Their study is set for publication in tomorrow's issue of the journal Science.
It's not clear whether this previously unknown source of atmospheric methane became active recently or represents a long-term source whose existence only now has come to light, several scientists say.
"I don't think we are looking at a future catastrophe, but we may be looking at some acceleration of the increase in methane in the atmosphere because of enhanced release from systems like this," explains Dr. Brook, who was not part of the research team.
Is this a new source?
Scientists have taken careful measurements of atmospheric methane for years. The newly discovered source, the Eastern Siberian Arctic Shelf, may already be accounted for in those measurements.
Yet during the past few years, atmospheric methane levels have increased after a period where concentrations stalled, says Andrew Weaver, a climate scientist at the University of Victoria in Canada. Recent studies have suggested that the resumed increase is tied to methane sources in the northern hemisphere.
The discovery of emissions from Siberia's continental shelf "is such a northern-hemisphere source," says Dr. Weaver, who also did not take part in the study. "This is a really important piece of science," he adds.
But he acknowledges that more work needs to be done to determine if the shelf represents a new source of methane. The international team, led by Natalia Shakhova, a scientist at the University of Alaska at Fairbanks and the Russian Academy of Sciences' Pacific Oceanological Institute, agrees.
But Dr. Shakhova says some evidence suggests a role for global warming in the methane's release.
Atmospheric concentrations of methane – which are already tiny – barely budge over the course of swings between ice ages and so-called interglacial periods, paleoclimate data suggest.

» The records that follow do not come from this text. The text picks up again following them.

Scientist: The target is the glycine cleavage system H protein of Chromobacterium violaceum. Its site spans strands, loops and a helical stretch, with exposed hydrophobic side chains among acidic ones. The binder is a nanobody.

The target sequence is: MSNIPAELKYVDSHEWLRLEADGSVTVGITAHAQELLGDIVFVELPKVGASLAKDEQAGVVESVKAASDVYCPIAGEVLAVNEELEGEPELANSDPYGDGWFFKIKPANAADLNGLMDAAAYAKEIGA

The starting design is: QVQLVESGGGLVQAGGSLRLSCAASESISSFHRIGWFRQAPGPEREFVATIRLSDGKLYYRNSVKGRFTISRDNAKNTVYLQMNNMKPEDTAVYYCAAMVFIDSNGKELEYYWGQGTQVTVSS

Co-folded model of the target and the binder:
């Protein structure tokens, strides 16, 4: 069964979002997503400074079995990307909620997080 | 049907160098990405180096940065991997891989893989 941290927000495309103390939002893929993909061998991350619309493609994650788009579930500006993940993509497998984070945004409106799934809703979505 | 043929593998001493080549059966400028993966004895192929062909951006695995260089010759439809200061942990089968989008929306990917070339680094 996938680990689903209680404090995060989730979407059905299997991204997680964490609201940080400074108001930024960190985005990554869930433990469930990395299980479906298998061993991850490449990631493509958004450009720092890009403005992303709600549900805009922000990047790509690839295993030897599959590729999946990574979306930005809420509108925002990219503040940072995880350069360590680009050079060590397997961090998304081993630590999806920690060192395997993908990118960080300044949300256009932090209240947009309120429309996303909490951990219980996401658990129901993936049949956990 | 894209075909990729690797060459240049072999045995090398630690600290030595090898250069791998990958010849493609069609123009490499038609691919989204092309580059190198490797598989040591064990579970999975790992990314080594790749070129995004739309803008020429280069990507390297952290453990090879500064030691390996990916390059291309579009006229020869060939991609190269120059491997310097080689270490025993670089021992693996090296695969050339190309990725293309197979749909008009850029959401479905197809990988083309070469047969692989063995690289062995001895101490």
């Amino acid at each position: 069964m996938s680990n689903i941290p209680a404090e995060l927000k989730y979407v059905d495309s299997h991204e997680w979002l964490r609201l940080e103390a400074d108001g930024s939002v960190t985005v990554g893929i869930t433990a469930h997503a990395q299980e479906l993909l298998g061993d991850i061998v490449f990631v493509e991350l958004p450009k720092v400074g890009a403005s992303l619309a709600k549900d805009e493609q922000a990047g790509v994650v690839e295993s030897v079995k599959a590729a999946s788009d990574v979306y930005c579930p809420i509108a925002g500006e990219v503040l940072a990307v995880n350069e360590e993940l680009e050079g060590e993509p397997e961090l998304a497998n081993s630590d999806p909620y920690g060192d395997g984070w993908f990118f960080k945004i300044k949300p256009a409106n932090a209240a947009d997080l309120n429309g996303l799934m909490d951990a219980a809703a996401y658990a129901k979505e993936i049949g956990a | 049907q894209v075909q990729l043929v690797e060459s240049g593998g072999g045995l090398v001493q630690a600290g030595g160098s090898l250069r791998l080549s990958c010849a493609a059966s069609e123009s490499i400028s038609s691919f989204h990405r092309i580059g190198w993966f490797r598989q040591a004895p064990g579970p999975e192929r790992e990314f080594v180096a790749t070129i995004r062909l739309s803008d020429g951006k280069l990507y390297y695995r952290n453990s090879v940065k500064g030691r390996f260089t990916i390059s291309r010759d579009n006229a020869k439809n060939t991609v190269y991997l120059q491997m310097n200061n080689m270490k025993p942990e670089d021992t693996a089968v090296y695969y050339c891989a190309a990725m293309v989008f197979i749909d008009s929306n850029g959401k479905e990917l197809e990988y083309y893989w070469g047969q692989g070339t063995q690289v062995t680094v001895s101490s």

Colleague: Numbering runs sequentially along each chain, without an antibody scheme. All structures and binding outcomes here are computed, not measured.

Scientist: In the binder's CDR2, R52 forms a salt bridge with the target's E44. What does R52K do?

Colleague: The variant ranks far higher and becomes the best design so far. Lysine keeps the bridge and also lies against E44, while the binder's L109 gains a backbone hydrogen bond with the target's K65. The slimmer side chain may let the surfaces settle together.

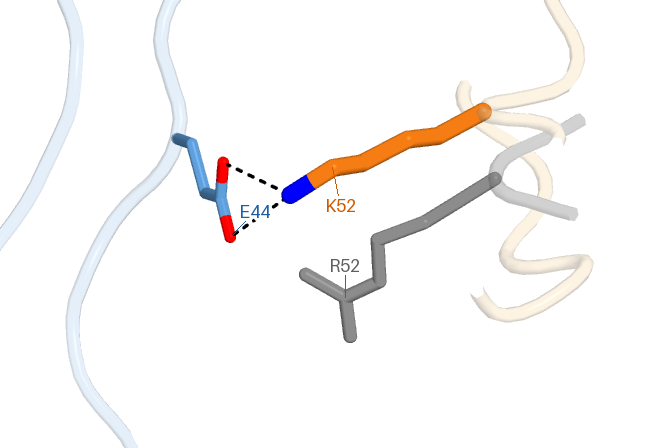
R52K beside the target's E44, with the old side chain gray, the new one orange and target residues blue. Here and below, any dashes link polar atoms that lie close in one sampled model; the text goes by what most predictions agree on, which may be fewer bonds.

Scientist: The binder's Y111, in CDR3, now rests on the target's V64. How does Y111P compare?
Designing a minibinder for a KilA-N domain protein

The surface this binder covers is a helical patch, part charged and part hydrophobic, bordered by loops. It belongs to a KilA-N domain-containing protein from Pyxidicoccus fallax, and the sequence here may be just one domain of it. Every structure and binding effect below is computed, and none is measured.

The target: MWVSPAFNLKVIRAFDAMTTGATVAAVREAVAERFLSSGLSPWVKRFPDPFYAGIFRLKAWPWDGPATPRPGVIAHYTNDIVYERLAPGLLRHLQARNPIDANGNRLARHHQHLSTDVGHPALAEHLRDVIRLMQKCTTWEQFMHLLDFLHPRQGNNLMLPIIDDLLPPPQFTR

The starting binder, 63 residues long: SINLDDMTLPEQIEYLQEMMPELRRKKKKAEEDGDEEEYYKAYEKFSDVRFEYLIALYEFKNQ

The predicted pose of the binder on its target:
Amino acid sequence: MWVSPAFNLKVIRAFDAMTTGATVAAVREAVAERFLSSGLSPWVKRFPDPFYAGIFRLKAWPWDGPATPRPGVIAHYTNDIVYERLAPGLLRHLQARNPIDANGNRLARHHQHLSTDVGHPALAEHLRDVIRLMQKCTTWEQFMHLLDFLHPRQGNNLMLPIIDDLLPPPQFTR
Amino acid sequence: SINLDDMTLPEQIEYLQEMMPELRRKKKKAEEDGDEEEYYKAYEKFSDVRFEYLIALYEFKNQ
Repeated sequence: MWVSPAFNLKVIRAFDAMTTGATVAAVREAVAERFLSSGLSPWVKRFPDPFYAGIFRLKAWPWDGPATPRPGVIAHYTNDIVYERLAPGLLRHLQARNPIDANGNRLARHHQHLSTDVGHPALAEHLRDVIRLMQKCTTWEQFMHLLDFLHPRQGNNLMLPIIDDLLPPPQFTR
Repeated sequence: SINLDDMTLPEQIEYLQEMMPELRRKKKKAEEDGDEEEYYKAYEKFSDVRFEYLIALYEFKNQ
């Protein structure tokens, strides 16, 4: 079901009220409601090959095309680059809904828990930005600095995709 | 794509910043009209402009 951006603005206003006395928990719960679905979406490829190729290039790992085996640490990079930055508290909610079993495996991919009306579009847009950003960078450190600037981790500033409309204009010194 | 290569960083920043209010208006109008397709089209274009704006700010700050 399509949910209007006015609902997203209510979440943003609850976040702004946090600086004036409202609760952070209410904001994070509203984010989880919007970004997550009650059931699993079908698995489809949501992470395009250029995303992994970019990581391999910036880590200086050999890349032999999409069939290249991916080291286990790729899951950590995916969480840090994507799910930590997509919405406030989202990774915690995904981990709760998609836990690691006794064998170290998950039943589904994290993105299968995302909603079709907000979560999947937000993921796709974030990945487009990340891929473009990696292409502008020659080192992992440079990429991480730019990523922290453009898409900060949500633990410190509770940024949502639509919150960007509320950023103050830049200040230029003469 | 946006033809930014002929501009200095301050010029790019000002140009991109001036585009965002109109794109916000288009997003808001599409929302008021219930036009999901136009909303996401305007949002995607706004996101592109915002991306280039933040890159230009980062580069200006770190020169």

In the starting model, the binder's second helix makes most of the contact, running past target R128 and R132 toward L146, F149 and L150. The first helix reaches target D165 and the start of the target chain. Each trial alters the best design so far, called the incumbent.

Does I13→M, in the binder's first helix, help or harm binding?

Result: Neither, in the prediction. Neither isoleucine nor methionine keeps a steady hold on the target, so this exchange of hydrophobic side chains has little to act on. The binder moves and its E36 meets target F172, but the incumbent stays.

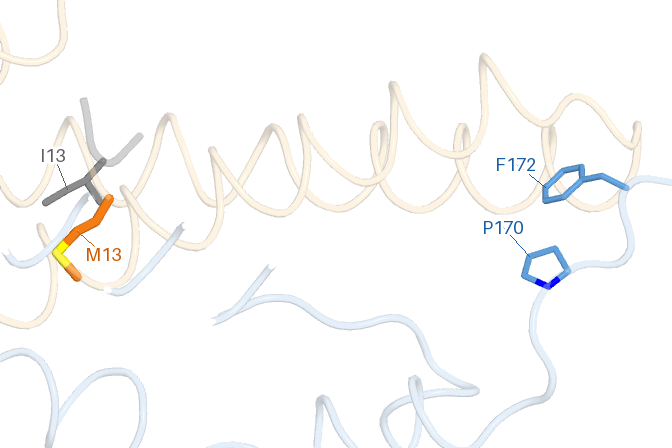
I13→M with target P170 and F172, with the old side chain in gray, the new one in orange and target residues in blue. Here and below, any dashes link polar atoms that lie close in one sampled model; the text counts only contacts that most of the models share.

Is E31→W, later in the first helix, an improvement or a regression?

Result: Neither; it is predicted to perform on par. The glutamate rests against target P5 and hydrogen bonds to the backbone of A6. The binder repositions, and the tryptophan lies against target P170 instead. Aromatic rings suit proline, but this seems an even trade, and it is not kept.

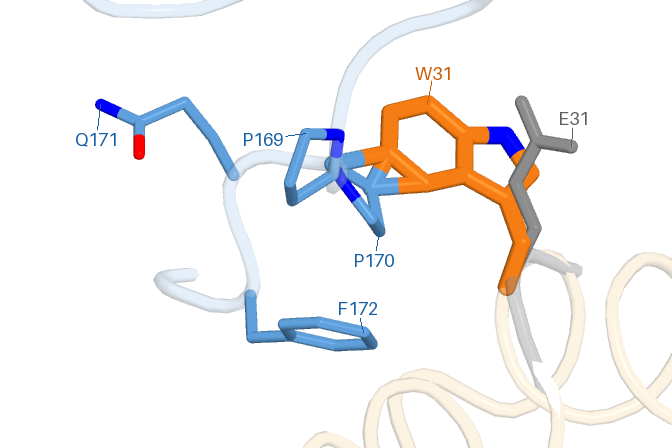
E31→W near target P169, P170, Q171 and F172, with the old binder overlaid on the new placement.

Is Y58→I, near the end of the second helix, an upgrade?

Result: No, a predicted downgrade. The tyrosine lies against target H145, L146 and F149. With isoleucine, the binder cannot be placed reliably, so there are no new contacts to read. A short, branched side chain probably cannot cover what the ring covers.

Earth is in the midst of one of these periods today.
But methane concentrations in the atmosphere over the Arctic are now roughly three times the typical levels found during interglacial periods, Shakhova says – higher than at any time in the past 400,000 years. Concentrations over the East Siberian Arctic Shelf are higher still.
"That makes us think that the current global change might contribute" to the levels she and her colleagues have measured, accelerating the processes that lead to the methane's release, she says.
The East Siberian Arctic Shelf
The East Siberian Arctic Shelf covers more than 800,000 square miles. It's the largest expanse of continental shelf – and the most shallow – on the planet.
The shelf was part of Siberia's tundra more than 15,000 years ago. Like today's tundra, it had a layer of permafrost below the surface, with related deposits of methane trapped underneath.
When the glaciers melted at the end of the last ice age, the northern reaches of the ancient tundra submerged to become today's continental shelf.
This condition makes these deposits far more sensitive to warming than the methane beneath permafrost on land, researchers say. Even in summer, temperatures in the soil around the permafrost remain well below freezing. But on the shallow continental shelf, the bottom water is only a fraction of a degree below freezing. (It remains liquid because of its salinity.) Even a tiny bit of warming in bottom water can lead to thawing permafrost and the release of methane.
Some scientists remain cautions about interpreting the team' results. Todd Sowers, a paleoclimatologist at Penn State University notes that a range of factors can confound attempts to measure the movement of methane from the sea floor, through the water, and into the atmosphere.
Still, he says, "this is a very important topic. What you'd like to do is go back every 10 years to see if it's changing. That's when you can start saying: These are recent changes."
Shakhova's team "has set up the baseline" for that kind of work "very nicely," he says.